Do\did your professors use rubrics?
I am retaking classes trying to get into grad school so that I can make angry money. My agency pays SLPs $15 an hour more than SLPAs or you could go rogue and earn far more. The state pays almost $200 per evaluation and I know an occupational therapist that claimed she once did ten evaluations in one day.
How often do you earn $2,000 in a day? Well, she only did once.
Eastern New Mexico University seemed like the best school for me, based on the fact that they charge less than everyone else. I read good things about them, but when I am retaking classes from my second Bachelor's trying to get into grad school, I want to spend a minimum on my Etcetera degree.

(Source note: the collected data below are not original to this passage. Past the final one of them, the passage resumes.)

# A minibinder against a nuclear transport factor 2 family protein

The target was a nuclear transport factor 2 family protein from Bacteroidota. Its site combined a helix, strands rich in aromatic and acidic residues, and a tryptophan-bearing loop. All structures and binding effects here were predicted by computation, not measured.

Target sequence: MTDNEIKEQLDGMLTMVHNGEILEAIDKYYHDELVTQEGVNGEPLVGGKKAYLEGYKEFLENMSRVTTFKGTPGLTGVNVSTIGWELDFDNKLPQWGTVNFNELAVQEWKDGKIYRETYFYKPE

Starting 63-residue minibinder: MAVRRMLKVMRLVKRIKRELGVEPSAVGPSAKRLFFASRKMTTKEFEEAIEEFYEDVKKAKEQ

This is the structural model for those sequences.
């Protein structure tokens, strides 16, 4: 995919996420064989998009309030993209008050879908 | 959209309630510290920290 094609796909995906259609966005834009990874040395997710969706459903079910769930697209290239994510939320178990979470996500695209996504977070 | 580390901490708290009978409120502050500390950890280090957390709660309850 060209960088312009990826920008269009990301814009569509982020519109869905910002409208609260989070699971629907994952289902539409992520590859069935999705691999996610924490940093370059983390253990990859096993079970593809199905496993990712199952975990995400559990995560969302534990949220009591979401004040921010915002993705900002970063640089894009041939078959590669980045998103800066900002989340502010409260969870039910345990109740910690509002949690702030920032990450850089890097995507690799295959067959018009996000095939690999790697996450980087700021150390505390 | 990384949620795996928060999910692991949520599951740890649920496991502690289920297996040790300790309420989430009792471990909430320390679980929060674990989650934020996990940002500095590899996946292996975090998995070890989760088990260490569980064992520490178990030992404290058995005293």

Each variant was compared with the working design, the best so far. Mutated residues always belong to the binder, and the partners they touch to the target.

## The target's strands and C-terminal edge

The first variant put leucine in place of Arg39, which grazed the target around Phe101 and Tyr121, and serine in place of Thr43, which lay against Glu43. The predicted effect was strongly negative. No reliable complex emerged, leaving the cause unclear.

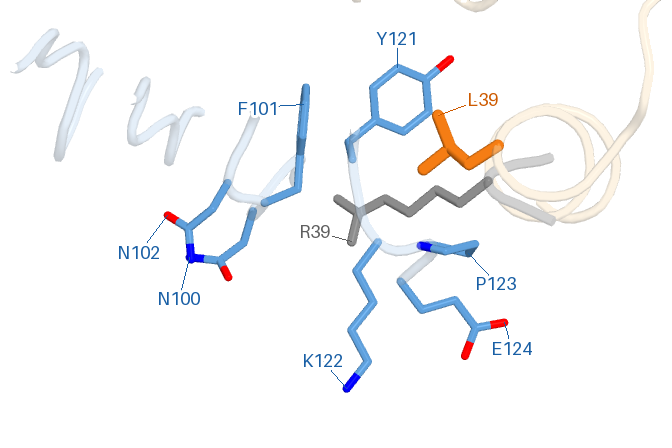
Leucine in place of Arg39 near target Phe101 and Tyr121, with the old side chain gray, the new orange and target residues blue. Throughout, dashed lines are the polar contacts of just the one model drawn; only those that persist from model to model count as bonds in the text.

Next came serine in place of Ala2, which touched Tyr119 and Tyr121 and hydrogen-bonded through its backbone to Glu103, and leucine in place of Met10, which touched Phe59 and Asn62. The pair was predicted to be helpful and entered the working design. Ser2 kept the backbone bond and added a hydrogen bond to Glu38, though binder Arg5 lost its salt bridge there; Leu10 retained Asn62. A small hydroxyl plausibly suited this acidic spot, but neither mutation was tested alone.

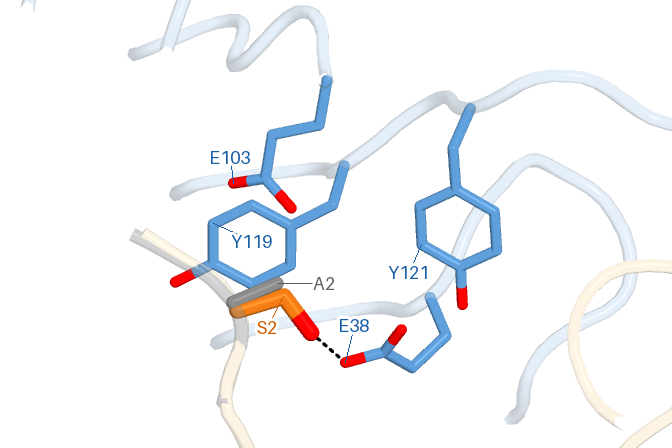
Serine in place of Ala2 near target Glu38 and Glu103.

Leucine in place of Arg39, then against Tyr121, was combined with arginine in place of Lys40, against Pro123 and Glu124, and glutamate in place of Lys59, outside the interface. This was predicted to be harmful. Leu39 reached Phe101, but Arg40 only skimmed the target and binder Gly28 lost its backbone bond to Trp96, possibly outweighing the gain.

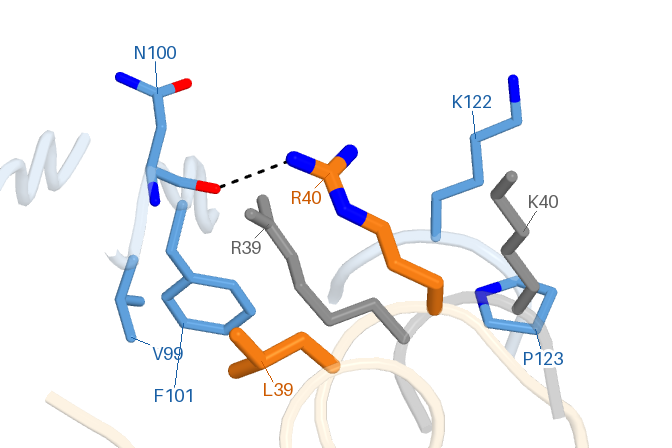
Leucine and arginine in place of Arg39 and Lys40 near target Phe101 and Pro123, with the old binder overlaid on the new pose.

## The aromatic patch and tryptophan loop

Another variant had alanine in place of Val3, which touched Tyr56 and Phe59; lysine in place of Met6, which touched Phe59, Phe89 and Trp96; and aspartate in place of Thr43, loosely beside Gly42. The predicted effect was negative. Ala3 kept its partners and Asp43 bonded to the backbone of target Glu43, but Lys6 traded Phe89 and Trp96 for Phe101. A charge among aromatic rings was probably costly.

When I attended Arizona State I took a class that involved watching twenty-five speech therapy sessions and answering eight generic questions--the same for every video. The questions were often irrelevant to the session and that was held against me. I am taking a lab through ENMU that is just the observations--supposedly our final grade will simply be the average score of our observation reports, the professor specifies which of three sets of questions to answer, and the ten questions seem far more relevant.
Excitingly, I scored a 1.833/5.0, and there is not any other feedback. I am going to look up exactly how the professor instructs us to contact him (while my other professors gave us a variety of methods) and ask him to specify what I got wrong and right. He did provide a rubric and my professor friend says the rubric is adequate.
Does a rubric do anything besides use sentences to explain that 1.833/5.0 is terrible?
For each video the professor gave us all relevant confidential information, which we needed to include in the report. If you get the first half right, you score 1.0. If you answer both halves right, you score 2.0.
So, supposedly I copied 91.67% of the information correctly?
If you then answer every question correctly you can earn a 3.0. Good correct answers yield a 4.0 and excellent correct answers give you a 5.0.
He provided a sample of a report that earned a 5.0 and it had entire sentences that were superfluous.
Does he not give you credit for the actual questions if you copy one piece of information incorrectly? It is Friday night and I have homework due Monday morning. Will he even answer before the next assignment is due?
There are only four assignments and if I somehow earn 5/5 on the rest I will only earn an 84% for the course, but without knowing what I allegedly did wrong, why would I expect to earn more than 1.833/5.0? If I then manage 5/5 on the remaining two assignments I will have a whole 68% for the course.
Even for digital assignments, my professors at Arizona State graded them and I could see what they marked wrong, etc.
Rubrics alone seem lazy and useless.